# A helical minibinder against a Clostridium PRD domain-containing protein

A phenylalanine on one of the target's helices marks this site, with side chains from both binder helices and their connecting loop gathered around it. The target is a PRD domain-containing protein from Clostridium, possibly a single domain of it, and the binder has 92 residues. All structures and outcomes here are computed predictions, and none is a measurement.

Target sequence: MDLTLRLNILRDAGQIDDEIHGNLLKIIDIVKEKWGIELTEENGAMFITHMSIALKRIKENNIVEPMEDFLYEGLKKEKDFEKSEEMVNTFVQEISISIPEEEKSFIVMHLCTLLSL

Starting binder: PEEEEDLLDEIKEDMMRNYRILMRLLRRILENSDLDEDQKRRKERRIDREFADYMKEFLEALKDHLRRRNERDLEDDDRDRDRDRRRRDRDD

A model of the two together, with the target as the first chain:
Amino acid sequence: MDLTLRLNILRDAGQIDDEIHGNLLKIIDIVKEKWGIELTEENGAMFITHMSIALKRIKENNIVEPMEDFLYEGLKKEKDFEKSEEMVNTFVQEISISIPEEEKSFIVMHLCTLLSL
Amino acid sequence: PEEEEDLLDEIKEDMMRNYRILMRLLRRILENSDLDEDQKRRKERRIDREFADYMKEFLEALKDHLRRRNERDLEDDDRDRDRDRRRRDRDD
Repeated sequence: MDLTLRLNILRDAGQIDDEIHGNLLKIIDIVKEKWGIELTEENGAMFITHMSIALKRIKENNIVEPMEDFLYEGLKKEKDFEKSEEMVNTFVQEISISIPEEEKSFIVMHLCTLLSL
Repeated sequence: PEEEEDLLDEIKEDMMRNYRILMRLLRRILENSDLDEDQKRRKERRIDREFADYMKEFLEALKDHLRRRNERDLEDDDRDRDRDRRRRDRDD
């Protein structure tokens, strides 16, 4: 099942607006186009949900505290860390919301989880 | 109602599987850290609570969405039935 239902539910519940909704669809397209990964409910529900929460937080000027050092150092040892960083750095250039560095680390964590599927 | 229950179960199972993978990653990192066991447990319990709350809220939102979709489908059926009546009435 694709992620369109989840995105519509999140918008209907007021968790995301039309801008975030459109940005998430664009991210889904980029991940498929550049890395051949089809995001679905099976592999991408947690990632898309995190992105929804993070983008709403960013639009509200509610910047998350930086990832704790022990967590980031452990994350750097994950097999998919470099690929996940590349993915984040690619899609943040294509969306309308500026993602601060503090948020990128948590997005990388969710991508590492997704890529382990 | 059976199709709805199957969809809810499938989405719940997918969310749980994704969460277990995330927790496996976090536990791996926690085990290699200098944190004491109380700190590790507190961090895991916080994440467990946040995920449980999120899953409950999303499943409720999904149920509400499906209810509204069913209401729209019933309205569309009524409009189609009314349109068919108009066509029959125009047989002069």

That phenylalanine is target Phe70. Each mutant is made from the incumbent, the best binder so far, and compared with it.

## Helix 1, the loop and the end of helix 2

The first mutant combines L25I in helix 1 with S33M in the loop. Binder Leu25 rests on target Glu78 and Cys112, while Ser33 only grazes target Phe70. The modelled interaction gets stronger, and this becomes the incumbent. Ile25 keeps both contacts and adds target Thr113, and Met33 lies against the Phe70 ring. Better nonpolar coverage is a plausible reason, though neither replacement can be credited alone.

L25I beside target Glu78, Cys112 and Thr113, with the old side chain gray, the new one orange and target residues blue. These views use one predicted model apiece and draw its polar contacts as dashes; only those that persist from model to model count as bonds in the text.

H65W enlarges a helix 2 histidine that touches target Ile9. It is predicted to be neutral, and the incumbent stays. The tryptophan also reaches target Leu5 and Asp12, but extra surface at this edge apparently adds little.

### EXERCISE PROMPT
Say how many of the lines above include the string "against", and give no other words.

### TASK SOLUTION
2